Él empieza a rodear el bloque de piedra para acercarse.
—¿Qué te pasa?
—¿Que qué me pasa? —repito, riéndome—. Te lo diré así: acabo de descubrir que no eres la peor persona que conozco.
Me pongo en cuclillas y me paso los dedos por el pelo. Me siento paralizada y aterrada ante mi parálisis. El Departamento es responsable de la muerte de mis padres, ¿por qué tengo que repetírmelo una y otra vez para creérmelo? ¿Qué me pasa?
—Ah —responde él—. Lo… ¿siento?
Solo consigo gruñir un poco.
—¿Sabes lo que me dijo mamá una vez? —me pregunta, y pronuncia la palabra «mamá» como si no la hubiese traicionado, lo que me hace apretar los dientes—. Me dijo que todo el mundo tiene una parte mala, y que el primer paso para amar a alguien es reconocer esa misma maldad dentro de nosotros, de modo que podamos perdonar.
—¿Eso quieres que haga? —digo débilmente mientras me levanto—. Puede que haya hecho cosas malas, Caleb, pero jamás te entregaría para que te ejecutaran.

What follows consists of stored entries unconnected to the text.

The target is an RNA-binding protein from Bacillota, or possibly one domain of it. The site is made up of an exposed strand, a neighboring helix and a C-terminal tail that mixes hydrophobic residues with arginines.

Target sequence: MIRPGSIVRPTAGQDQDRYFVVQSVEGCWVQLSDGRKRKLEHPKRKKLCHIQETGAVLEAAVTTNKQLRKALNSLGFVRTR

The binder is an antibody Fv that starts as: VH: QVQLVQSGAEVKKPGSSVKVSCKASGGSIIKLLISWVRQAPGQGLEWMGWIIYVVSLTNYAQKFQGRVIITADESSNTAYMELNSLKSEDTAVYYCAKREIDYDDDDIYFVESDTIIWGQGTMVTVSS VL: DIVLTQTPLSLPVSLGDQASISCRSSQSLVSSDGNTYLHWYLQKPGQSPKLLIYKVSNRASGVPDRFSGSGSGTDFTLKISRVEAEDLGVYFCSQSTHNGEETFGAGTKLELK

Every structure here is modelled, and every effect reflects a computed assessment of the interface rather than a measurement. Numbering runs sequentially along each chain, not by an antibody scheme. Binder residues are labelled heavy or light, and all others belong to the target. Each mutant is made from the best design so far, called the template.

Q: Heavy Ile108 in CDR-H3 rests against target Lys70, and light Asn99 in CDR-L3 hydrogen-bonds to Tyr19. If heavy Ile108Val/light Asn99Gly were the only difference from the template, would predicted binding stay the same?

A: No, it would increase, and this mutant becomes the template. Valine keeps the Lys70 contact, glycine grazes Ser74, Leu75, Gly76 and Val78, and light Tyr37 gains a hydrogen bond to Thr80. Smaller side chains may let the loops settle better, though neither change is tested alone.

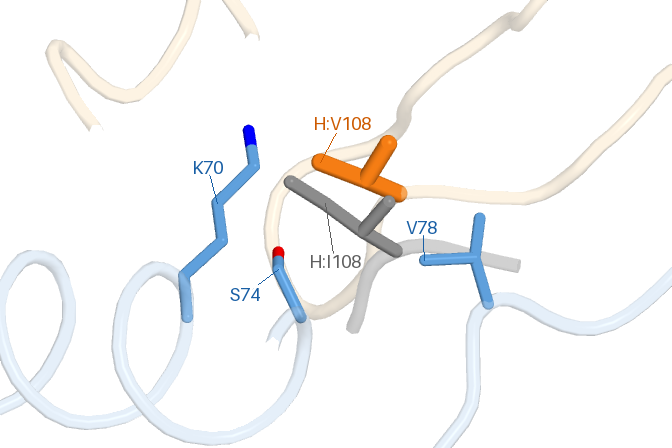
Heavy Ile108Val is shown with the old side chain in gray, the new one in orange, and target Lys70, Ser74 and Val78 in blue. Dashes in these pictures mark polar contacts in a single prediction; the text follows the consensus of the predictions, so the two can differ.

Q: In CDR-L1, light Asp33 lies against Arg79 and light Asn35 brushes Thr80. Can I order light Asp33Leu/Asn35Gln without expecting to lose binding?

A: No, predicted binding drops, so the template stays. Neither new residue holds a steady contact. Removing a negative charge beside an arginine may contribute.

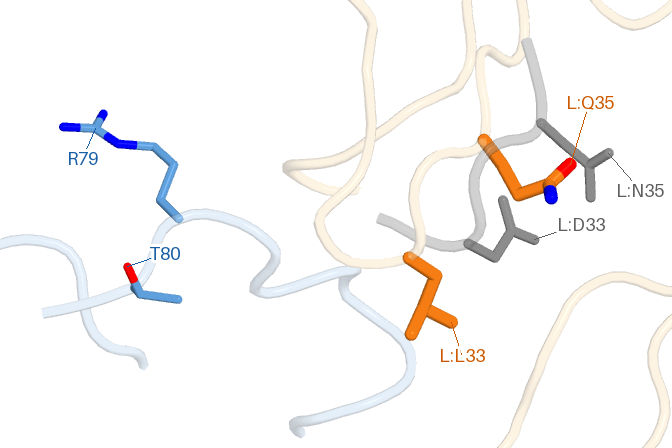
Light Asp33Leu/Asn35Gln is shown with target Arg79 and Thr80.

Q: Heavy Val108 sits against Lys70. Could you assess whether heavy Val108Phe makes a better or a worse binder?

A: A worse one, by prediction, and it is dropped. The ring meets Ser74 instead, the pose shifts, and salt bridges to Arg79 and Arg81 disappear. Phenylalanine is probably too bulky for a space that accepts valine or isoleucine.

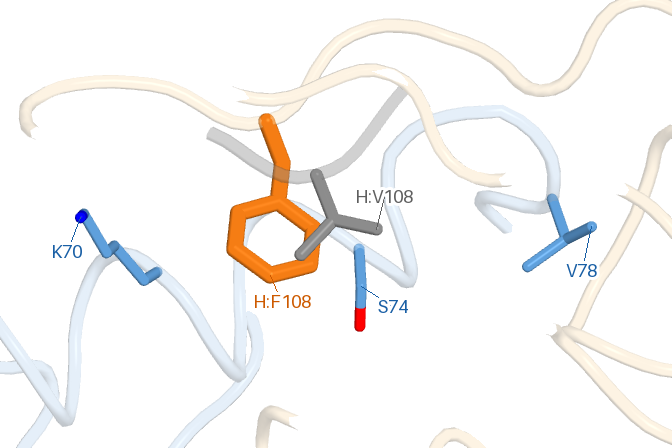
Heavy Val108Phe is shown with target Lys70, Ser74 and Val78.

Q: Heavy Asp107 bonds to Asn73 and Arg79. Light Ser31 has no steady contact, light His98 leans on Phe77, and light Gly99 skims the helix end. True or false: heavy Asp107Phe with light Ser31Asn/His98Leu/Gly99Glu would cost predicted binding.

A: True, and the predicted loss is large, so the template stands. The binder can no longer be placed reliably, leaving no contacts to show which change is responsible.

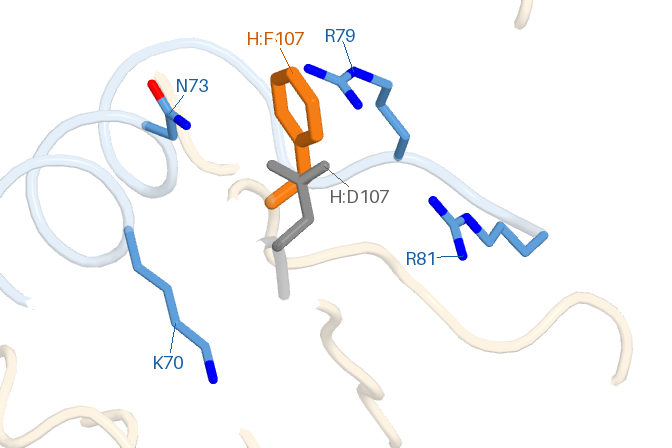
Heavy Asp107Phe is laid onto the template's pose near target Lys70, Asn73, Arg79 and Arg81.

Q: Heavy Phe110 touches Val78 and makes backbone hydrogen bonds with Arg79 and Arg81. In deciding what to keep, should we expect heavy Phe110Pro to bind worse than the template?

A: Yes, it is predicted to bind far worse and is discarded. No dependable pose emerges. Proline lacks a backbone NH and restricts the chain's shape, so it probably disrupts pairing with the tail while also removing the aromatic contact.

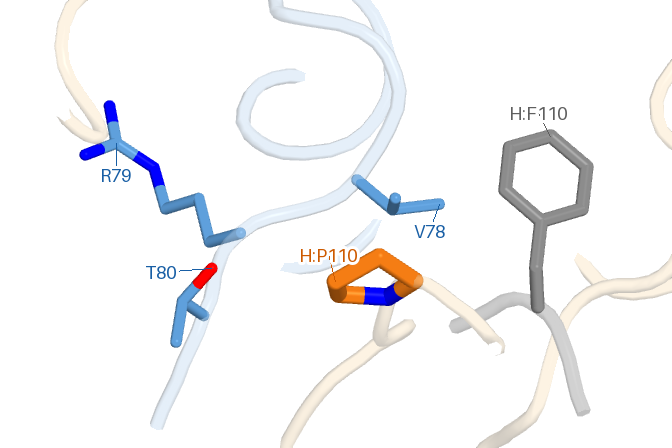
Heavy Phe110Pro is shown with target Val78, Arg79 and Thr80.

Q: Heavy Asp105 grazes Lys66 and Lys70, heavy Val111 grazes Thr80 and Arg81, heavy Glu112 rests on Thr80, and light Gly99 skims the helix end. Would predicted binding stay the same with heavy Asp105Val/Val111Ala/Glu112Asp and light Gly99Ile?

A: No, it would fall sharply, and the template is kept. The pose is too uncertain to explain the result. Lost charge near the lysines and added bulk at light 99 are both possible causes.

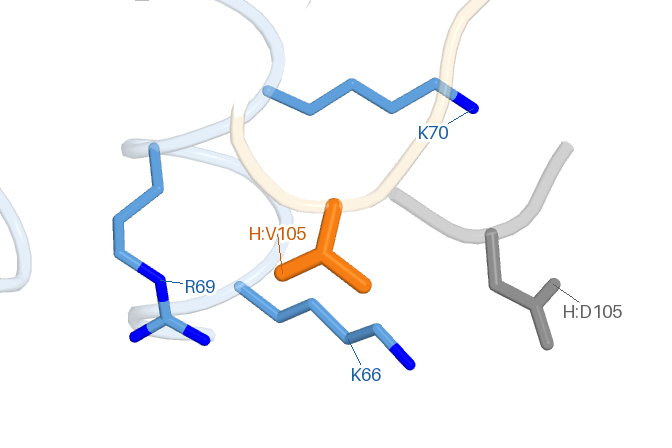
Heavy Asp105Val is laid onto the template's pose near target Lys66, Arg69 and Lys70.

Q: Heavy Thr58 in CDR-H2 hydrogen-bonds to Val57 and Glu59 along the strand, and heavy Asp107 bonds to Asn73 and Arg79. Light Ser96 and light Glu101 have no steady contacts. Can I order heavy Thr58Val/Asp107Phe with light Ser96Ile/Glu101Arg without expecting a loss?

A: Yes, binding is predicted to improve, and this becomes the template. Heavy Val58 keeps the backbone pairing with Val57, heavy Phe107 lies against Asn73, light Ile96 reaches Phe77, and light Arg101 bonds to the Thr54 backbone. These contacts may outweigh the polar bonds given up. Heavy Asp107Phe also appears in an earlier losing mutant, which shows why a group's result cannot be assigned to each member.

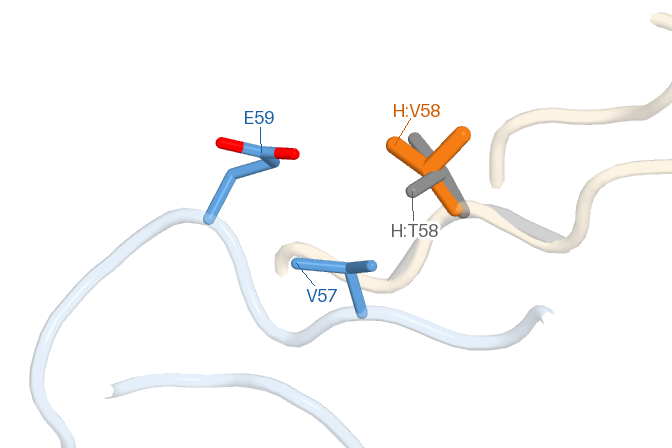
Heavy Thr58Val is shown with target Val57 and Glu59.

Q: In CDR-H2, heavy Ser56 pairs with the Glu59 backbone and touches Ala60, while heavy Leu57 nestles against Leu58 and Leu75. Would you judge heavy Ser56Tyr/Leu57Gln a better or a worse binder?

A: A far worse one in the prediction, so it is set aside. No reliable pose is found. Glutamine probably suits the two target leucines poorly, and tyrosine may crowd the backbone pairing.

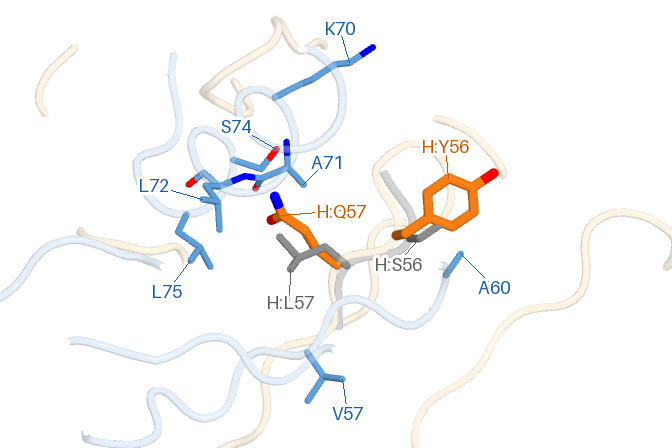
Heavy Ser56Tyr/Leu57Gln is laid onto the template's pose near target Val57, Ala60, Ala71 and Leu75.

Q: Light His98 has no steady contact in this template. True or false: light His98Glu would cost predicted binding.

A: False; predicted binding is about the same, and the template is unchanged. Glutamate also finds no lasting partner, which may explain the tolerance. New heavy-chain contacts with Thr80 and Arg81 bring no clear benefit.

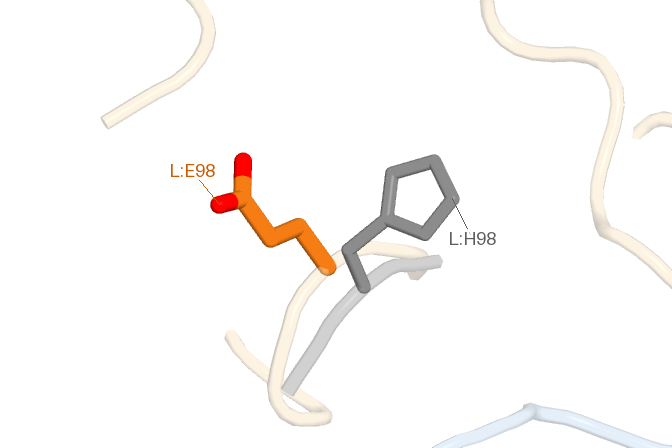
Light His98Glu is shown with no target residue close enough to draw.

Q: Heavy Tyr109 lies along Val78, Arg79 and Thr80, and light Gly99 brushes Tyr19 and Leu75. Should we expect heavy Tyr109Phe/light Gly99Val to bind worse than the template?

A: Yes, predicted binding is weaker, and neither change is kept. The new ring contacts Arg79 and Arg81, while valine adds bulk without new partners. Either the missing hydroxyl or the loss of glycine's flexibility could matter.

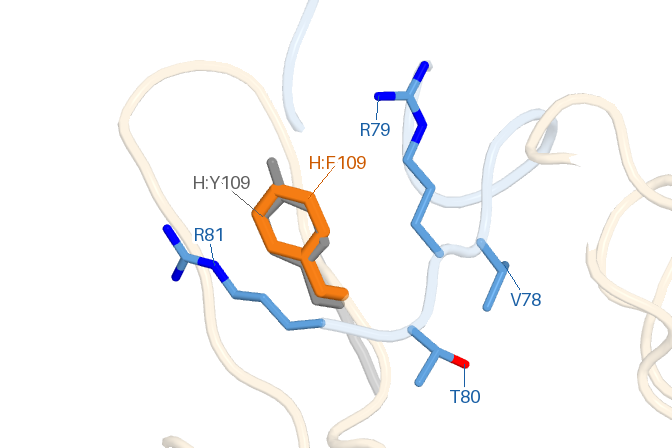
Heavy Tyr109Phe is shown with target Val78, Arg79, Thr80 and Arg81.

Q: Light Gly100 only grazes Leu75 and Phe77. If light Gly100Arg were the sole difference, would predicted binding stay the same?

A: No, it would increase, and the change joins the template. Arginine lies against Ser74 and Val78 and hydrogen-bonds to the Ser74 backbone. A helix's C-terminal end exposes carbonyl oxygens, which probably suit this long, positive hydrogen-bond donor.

—No puedes decir eso —responde, y suena como si me suplicara, como si me rogara que dijera que soy igual que él, no mejor—. No sabes lo convincente que era Jeanine…
Algo dentro de mí se rompe como una goma.
Le pego un puñetazo en la cara.
Solo puedo pensar en que los eruditos me quitaron el reloj y los zapatos y me condujeron a una mesa desnuda para arrebatarme la vida. Una mesa que bien podría haber preparado Caleb en persona.
Creía estar más allá de esta clase de rabia, pero, cuando él retrocede, tambaleante, con las manos en la cara, lo persigo, lo agarro por la pechera de la camisa y lo estrello contra la escultura de piedra mientras grito que es un cobarde y un traidor, y que lo mataré, que lo mataré.
Uno de los guardias se me acerca y solo tiene que ponerme una mano en el brazo para romper el hechizo. Suelto la camisa de Caleb y sacudo la mano, que me pica. Doy media vuelta y me alejo.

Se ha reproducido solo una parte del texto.